Friday, May 11, 2012

The Housing Improvement Board

We've been observing the centenary of the public housing system in New South Wales, starting with  the Housing Board, the State's first – albeit relatively short-lived – public housing agency, established a hundred years ago last month by a reforming Labor government. The next major development in the history of public housing in New South Wales was the work of a conservative government: the Housing Improvement Board, established in 1936 by the United Australia Party government led by Sir Bertram Sydney Barnsdale Stevens.


(Premier B S B Stevens (seated) and his Cabinet)
Stevens came up with the idea of the Housing Improvement Board following a study tour of Britain, where he was impressed by the slum clearance and home-building being done by local councils. The job of the Housing Improvement Board was to guide local councils in New South Wales to becoming builders and landlords themselves – not the State Government.
The idea that local government should be a provider of public housing was present at the commencement of the public housing system in New South Wales: at the same time as it introduced the Housing Act 1912, the NSW State Government also introduced the Sydney Corporation (Dwelling Houses) Act 1912, enabling the Sydney City Council to build rental housing; and one of the collateral benefits of the Housing Board's construction of Daceyville was that it might inspire local councils to do more of the same themselves. 
In the case of the Housing Improvement Board, however, the Board's express purpose was to provide a persuasive demonstration of benefits of planned slum clearance and housing development to local councils. Its first task was to build a demonstration project of modern, sanitary flats. After looking about the inner suburbs of Sydney, it settled on Erskineville as the site. A good choice: Erskineville then had lots of crummy houses, lots of tenants (about 85 per cent of the population rented), and a large park that could be included in the redevelopment and reduce its cost. Unfortunately for the Board, Erskineville (then a municipality in its own right) also had one Alderman A P 'Pop' Henry, a key Labor machine man, sometime mayor and, as it happened, a real estate agent. 
At Henry's agitation, Erskineville Council opposed the scheme; so did hundreds of residents, who signed the petition below, circulated by Henry:
WE the undersigned RATEPAYERS and RESIDENTS of ERSKINEVILLE desire to
protest against the proposed erection of FLATS in ERSKINEVILLE PARK, and wish
to emphaisse [sic] that if any rebuilding scheme is carried out the people shall be
supplied with semi-detached cottages or such other designs of building that will give
each family a definite form of homelife embodying a backyard to each home.

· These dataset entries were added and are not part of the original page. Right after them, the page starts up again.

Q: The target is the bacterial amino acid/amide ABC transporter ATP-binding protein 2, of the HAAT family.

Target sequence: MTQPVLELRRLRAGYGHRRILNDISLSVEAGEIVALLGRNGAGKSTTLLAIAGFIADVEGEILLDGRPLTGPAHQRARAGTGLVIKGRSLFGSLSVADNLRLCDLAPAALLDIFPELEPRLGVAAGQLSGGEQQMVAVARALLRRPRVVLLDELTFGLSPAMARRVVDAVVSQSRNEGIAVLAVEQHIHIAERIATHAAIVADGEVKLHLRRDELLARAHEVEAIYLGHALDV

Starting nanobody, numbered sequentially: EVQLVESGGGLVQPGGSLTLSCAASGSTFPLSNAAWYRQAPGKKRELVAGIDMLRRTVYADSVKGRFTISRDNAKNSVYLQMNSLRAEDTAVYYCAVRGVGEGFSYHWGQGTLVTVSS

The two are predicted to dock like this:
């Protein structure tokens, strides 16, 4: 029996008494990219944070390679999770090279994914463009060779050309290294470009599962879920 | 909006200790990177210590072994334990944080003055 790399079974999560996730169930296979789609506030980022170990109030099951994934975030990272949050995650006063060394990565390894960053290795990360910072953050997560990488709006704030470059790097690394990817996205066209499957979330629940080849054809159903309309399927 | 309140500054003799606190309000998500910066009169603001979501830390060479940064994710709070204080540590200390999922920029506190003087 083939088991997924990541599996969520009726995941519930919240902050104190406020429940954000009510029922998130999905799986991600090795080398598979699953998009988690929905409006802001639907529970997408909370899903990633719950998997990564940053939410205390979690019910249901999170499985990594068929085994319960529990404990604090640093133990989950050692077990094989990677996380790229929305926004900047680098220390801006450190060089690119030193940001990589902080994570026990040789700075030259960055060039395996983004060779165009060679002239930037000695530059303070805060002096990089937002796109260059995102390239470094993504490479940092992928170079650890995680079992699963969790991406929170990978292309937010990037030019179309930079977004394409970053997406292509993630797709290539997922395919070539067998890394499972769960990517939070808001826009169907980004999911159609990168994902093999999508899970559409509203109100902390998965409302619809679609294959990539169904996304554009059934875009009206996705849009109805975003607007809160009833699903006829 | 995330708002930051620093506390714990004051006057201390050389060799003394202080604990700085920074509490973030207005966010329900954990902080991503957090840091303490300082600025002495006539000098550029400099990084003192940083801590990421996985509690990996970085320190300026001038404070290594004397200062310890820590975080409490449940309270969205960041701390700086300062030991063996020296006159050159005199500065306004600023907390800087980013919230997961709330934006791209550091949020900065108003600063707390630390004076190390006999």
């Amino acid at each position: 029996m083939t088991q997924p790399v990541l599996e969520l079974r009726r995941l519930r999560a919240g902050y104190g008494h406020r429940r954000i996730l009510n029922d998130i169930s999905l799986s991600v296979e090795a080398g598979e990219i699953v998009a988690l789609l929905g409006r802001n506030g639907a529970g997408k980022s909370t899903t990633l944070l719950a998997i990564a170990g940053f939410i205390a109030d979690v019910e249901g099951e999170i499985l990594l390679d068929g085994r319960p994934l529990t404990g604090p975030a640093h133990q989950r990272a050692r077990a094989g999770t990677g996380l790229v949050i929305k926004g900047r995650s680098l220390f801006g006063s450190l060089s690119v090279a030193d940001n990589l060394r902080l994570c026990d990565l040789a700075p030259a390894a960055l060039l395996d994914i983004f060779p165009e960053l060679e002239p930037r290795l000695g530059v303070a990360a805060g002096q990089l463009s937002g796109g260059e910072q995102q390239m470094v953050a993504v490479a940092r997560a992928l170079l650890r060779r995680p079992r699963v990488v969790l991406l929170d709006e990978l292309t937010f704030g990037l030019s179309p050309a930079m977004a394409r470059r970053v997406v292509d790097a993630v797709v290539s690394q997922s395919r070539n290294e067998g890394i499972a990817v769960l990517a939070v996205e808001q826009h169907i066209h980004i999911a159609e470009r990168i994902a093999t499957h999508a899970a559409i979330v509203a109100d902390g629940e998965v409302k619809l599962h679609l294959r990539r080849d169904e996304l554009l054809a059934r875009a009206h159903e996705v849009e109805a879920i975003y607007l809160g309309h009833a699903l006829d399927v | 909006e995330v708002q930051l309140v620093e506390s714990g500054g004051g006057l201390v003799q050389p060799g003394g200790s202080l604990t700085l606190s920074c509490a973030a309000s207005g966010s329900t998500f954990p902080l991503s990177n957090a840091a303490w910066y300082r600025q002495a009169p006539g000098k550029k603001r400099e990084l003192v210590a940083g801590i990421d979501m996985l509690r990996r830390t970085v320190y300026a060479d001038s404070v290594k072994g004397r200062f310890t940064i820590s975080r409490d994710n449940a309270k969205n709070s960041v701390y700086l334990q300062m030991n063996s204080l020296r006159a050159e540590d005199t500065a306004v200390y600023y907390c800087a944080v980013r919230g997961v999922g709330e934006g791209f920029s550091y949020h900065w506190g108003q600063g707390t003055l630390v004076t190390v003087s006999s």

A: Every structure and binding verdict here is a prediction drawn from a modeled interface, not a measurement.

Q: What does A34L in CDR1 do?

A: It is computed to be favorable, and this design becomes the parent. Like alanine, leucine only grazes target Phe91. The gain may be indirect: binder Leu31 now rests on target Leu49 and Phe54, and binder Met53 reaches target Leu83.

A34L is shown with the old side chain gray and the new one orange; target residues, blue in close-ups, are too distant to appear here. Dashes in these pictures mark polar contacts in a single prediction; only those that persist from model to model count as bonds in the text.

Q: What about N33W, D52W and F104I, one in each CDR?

Our objections are based on the following grounds:
(1) FLATS are not desirable. Where they have been undertaken on Communal
lines in New South Wales they have invariably been a failure as instanced by
the efforts of the Sydney Council (City)
(2) FLATS are unsuitable in an industrial area because the industrial classes
have the largest families and large families and family homelife has been the
backbone of the development of the British Empire.
(3) FLATS on moral and religious grounds have a definite tendency to make
people limit their families by birth control methods, which has a definite
injurious effect on the health and morals of married people.
(4) Community grounds for drying clothes on washing day takes away from the
homelife which families have been used to and is foreign to industrial classes
who have always had their own drying grounds. The washing and drying of
women’s private garments (personal hygiene, etc) demands the amount of
privacy every female is entitled to.
(5) Private space for gardens and lawn tends to increase the homelife of the
individual supplying for him a hobby that is so essential. This also allows
children to play in their own backyards where they are under direct control of
the parents. The appalling number of street accidents to children speaks for
itself.
(6) If we desire to populate Australia with Austrlians [sic] we must encourage
them to propogate [sic]. If people are encouraged to live in FLATS small
families will result.
(7) The swampy area intended for building will make it necessary to have an
up- to-date drainage system instituted. In England it is illegal to build on made
soil.
(8) Infectious diseases in children must be isolated. How are we to isolate in
COMMUNITY backyards?
In view of the foregoing, we therefore voice our unified protest and ask the Housing
Board to refrain from building FLATS on the plan introduced.              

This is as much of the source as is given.